ずっと行かずに遠ざかっていたのだが、久しぶりに訪れたら、Streetという看板がかかっていた。が、日本食レストランだった。

「まあ、いいか」と同行者とドアを開けると、店内のレイアウトはすっかり変わっていて、中央でヒスパニック系のシェフ二人が黒いユニフォームと黒い帽子できびきびと働いていた。気難し気な板さんは最早いなかった。それだけでなく、お客さんも白人ばかりで、アジア人は私一人。

最近低糖食にしていることもあり、焼酎をメニューに見つけて試そうとすると置いていなかった。獅子唐は「ほらよっ!」と丼一杯に入れずに、串に刺して、しいたけも、鰻も串に刺して焼いていた。酢の物には大葉が飾られていた。シェフはきっと、武蔵野で長いこと働いて、店を持ったか、任されているのかもしれない。味はまずまずだった。これ、何だろう?と思えるタレに浸かったハマチには赤っぽいハラペーニョの輪切りが乗せられていた。和食もローカルの味に変わってきているのだろう、あの、みっちりと具の詰まった、マヨネーズのかかった太巻きのように。
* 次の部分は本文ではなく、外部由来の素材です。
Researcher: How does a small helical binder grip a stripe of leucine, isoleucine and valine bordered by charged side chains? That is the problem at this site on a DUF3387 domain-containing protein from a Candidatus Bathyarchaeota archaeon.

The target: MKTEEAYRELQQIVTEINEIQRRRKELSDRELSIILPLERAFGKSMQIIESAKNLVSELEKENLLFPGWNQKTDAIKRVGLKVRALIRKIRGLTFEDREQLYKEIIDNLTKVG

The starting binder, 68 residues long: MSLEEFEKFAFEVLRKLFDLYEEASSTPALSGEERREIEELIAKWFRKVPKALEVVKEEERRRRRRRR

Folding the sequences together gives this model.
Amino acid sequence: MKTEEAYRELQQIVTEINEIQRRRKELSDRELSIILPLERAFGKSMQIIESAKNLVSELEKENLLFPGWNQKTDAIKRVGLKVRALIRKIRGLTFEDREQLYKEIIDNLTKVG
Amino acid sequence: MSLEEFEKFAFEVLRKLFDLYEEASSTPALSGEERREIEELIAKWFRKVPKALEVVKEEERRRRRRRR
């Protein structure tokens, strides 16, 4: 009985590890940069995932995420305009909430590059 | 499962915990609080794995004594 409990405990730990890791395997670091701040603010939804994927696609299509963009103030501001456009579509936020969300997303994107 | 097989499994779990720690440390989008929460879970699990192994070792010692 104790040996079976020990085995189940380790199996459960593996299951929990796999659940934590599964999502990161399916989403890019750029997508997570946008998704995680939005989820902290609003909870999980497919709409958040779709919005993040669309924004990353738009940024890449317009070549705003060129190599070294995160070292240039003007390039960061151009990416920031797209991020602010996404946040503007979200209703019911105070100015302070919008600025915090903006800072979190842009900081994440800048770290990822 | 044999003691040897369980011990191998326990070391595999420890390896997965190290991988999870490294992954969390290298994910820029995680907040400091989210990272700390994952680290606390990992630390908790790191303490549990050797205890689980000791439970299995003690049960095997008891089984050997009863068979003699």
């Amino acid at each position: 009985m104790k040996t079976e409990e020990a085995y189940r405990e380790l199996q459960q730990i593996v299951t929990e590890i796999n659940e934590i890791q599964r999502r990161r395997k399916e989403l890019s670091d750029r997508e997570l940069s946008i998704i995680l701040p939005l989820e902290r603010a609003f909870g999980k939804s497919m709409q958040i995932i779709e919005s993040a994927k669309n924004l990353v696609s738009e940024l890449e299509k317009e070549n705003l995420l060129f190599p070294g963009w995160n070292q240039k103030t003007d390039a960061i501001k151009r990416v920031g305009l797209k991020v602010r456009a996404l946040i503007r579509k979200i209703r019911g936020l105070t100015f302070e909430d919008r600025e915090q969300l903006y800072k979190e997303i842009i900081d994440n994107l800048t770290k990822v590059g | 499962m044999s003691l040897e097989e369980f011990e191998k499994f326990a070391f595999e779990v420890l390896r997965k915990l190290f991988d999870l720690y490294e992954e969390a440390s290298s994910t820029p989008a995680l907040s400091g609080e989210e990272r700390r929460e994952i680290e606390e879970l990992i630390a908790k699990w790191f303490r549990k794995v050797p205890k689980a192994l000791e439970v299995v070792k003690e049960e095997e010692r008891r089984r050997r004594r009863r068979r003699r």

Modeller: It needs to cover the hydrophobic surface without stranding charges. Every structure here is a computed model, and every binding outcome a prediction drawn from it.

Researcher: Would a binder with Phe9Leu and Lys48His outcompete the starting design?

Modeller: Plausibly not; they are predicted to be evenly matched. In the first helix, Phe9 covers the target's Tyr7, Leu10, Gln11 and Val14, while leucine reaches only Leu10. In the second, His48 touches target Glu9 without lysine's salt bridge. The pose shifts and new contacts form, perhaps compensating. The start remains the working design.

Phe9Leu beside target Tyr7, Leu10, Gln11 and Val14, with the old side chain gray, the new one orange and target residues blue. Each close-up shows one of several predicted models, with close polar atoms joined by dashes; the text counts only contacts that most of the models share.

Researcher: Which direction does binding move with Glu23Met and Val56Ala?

サバの握りを頼むと、「ごめんなさ〜い、サバはないけど、シマアジはどうですか?」と提案したウェイトレスはどうも日本人らしく条件反射のように「はい」と応えてしまうのだが、初めから終わりまで英語だけで通した。

Austin, Texas – ロック歌手のお母さんと知り合う

ロックコンサートの会場で歌手のお母さんと話すのは初めての経験だった。予期せぬことが数珠のように繋がった。

10月半ばの夕方訪れた近所のLonghorn Stakehouseは満席だった。待つのはやめて、バーで食べることにしたら、私の隣にピカン農家のビリーが座って、

「ぼくはこの辺(オースティン南部)に1970年代から住んでいるのよ、Home Depotがあるでしょ、あの隣。広い敷地だよ」とゴリゴリのテキサス訛りで説明しながら、「何、オーダーするの?」と聞く。
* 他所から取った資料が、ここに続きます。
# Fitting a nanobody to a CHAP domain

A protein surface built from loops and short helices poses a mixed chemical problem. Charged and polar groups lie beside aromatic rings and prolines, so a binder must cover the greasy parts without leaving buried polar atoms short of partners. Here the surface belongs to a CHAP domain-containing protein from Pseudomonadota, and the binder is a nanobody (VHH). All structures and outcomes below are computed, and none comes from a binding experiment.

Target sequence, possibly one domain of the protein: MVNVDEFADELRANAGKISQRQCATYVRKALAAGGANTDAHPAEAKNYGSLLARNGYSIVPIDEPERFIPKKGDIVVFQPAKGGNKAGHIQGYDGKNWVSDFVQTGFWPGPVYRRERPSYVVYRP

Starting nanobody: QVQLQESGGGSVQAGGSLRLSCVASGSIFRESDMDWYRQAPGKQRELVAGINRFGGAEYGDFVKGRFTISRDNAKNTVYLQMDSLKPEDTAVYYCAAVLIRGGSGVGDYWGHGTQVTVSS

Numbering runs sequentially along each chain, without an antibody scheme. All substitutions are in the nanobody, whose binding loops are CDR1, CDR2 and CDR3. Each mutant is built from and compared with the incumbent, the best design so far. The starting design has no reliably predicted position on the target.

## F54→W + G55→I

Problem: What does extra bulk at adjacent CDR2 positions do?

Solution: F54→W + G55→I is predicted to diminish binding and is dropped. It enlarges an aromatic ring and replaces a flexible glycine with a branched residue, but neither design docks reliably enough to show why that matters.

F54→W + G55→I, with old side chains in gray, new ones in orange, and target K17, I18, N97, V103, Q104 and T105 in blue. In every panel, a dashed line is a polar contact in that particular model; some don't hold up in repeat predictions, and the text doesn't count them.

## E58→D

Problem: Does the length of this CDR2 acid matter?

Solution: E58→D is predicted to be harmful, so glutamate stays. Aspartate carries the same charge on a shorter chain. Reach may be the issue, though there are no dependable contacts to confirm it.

「う~ん、考えてる」という会話をしていると、ビリーの友達のビルが私の連れ、ディヴの隣に座った。彼はオースティン市内で楽器屋さんをしているとのこと。「オースティンはライブのメッカと言うけれど、音楽家の数がものすごく多くて競争がすごいよ。大変だよ」というような話を延々とした。

時々DJをする友達からも、大変だという話は聞いていた。すると、若いイケメンのお兄さんが楽器屋さんに話かけてきて、結果、11月1日の彼のロックコンサートに行くことになった。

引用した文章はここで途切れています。